A difference in the pupil sizes of the eyes is called anisocoria. As previously discussed, clinically significant anisocoria is always caused by an efferent (motor) disorder, not by a difference in vision between the eyes. The examiner’s task in the patient with anisocoria is to determine if the pupillary inequality is clinically significant, to discover which pupil (or both) is abnormal, to derive a differential diagnosis, and to plan an appropriate evaluation.
When the pupils are different sizes, the larger pupil may be abnormal or the smaller pupil may be abnormal. When the larger pupil is abnormal (does not constrict well), the anisocoria is greatest in bright light. When the smaller pupil is abnormal (does not dilate well), the anisocoria is greatest in darkness (Figure 11–5).

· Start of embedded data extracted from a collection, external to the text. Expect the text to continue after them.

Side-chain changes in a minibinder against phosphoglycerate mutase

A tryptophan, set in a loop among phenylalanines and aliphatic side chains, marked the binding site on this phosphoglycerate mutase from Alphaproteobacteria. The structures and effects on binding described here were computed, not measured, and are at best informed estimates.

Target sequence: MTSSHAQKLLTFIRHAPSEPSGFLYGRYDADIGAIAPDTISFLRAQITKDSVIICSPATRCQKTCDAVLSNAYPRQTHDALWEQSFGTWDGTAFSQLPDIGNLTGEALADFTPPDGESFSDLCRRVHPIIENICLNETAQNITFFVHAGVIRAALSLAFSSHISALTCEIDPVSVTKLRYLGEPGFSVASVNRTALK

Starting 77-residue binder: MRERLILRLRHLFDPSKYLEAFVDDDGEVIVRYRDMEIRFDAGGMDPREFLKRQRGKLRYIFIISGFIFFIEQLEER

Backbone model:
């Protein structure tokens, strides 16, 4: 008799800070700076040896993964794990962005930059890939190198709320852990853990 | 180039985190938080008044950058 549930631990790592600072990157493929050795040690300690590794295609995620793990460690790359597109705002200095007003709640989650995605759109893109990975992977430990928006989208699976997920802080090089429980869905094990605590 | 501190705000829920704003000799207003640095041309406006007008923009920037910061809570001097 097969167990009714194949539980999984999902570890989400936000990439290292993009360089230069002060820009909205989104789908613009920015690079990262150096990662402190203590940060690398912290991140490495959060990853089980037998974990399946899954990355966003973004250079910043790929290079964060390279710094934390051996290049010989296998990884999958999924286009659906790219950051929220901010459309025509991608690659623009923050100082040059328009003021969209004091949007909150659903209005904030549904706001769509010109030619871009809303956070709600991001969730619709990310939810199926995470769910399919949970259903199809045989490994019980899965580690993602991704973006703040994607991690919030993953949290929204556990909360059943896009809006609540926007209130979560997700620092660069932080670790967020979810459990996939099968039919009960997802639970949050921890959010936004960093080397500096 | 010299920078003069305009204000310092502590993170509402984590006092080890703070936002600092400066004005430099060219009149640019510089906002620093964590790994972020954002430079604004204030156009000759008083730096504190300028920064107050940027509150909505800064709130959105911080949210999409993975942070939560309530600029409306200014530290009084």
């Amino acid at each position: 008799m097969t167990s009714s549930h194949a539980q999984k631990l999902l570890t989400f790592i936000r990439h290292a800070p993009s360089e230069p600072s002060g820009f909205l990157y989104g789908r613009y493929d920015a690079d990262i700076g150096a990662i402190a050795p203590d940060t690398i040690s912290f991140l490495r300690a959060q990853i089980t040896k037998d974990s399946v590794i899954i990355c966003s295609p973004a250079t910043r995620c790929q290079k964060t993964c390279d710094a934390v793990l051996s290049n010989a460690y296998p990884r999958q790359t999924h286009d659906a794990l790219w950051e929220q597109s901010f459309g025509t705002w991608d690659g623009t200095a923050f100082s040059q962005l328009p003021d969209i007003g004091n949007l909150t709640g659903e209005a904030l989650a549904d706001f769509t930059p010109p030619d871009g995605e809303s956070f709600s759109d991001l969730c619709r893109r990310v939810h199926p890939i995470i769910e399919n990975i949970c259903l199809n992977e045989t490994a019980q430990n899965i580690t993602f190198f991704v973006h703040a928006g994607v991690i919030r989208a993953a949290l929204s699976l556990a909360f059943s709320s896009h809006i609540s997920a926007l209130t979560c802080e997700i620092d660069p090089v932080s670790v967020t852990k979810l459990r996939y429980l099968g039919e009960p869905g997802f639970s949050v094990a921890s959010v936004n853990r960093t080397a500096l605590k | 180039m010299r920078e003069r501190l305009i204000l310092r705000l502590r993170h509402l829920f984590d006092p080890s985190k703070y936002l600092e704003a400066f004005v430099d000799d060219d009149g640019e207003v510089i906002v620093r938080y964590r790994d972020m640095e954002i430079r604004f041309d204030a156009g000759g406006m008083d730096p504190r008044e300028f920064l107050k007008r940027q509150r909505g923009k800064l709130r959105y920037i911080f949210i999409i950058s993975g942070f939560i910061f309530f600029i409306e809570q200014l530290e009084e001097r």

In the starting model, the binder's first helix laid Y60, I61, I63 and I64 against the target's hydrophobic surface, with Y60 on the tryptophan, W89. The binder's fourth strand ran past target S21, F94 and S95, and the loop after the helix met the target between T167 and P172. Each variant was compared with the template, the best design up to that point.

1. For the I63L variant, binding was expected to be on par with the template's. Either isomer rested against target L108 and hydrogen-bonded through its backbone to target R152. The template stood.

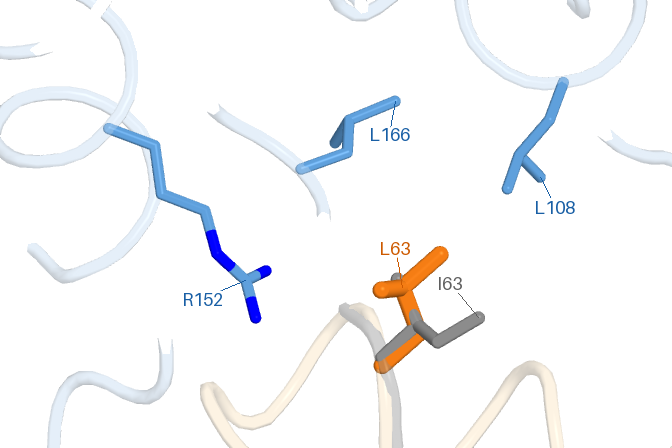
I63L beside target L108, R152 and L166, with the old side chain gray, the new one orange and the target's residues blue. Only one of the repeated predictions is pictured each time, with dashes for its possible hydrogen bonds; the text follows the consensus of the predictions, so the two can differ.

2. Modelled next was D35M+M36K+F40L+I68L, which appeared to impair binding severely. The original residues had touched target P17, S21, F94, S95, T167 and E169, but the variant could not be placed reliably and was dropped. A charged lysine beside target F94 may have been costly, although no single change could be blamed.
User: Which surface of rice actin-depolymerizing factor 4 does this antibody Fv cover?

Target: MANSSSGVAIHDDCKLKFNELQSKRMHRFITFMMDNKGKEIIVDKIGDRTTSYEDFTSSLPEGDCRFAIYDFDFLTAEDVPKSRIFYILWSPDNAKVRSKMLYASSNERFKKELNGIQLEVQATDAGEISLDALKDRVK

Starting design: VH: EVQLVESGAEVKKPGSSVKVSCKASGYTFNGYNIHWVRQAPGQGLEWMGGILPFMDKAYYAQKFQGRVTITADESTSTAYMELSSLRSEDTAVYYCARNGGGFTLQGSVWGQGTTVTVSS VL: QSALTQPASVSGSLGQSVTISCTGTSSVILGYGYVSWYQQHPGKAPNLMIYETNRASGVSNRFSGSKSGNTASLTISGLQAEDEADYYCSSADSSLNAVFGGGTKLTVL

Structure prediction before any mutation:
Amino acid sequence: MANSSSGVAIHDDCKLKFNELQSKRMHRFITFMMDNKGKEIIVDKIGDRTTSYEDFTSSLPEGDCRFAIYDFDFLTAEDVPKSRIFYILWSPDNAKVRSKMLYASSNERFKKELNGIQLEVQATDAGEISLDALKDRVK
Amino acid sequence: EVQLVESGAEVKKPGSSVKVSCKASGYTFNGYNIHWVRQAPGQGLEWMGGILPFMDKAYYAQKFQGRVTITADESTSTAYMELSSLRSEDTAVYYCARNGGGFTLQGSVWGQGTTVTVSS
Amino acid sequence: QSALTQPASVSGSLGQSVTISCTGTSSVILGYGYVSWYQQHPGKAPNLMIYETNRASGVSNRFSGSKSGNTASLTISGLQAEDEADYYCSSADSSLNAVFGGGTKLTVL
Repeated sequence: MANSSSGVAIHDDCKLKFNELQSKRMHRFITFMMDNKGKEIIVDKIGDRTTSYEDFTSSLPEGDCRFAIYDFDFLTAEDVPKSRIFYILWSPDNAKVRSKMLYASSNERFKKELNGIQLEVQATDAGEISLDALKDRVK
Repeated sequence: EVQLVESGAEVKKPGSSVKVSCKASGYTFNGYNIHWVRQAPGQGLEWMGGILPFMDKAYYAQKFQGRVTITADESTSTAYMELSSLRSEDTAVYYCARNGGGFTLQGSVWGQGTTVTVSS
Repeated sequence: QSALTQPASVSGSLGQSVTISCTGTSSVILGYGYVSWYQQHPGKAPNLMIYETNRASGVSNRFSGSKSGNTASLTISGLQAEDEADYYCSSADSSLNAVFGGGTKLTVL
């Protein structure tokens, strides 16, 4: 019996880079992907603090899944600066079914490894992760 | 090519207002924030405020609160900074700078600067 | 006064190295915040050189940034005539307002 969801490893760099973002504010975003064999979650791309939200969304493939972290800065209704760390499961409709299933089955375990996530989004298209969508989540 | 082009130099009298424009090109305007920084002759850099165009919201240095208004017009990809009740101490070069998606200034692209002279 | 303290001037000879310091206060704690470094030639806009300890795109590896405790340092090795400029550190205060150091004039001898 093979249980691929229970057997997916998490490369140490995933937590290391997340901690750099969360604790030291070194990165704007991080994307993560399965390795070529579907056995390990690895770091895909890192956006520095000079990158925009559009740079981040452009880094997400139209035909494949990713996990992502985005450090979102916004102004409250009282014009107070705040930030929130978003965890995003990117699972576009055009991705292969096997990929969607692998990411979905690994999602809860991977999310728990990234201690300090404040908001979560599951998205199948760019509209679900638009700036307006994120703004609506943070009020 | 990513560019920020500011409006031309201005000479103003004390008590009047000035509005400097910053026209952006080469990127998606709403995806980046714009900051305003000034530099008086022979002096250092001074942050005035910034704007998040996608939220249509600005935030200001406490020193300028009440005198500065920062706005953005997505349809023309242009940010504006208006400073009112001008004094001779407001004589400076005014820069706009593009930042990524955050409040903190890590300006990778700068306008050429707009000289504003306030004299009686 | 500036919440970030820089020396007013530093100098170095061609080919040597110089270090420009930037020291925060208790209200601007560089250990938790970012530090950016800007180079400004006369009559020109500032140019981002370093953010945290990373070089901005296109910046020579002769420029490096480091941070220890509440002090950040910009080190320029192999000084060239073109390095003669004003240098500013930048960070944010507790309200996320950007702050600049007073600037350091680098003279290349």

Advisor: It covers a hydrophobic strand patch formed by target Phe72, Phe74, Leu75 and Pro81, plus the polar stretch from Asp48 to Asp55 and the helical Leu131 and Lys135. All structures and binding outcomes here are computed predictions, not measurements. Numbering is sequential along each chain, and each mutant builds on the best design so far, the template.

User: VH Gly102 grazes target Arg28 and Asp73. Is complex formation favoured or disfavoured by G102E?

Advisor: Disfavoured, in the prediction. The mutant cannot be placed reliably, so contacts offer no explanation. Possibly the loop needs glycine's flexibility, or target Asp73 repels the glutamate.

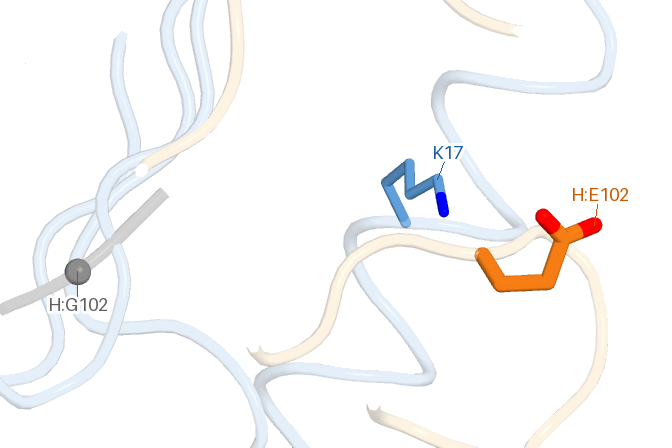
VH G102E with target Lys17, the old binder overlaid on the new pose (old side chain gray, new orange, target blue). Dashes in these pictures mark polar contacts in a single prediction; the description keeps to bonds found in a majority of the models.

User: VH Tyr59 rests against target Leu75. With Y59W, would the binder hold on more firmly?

Determining the abnormal pupil.
Observing an anisocoria in darkness and in bright light can determine which pupil is abnormal. (A) In this illustration, an anisocoria is observed in room light with the right pupil larger than the left. (B) If the smaller (left) pupil is the abnormal one, both pupils will constrict well in bright light. In darkness, the left pupil will not dilate well, maximizing the anisocoria. (C) If the larger (right) pupil is the abnormal one, both pupils will dilate well in darkness. In bright light, the anisocoria is maximized by the right pupil’s failure to constrict. (D) In an essential anisocoria, a small amount of anisocoria is present in both dark and light, and an abnormal pupil cannot clearly be determined. (E) A pupil that will not dilate or constrict is usually obvious. The anisocoria can be made to reverse, depending on the lighting conditions.
Essential, or physiological, anisocoria is a difference in pupillary size (generally <0.5 mm) that may be present in normal individuals. A pupil difference of 0.3 mm is clinically noticeable, and 20% of the normal population may have at least this amount of anisocoria at any given time. In essential anisocoria, the pupillary inequality changes from day to day and may even switch sides. This condition can be distinguished from pathological states because the degree of anisocoria remains relatively constant in light and dark (see Figure 11–5D).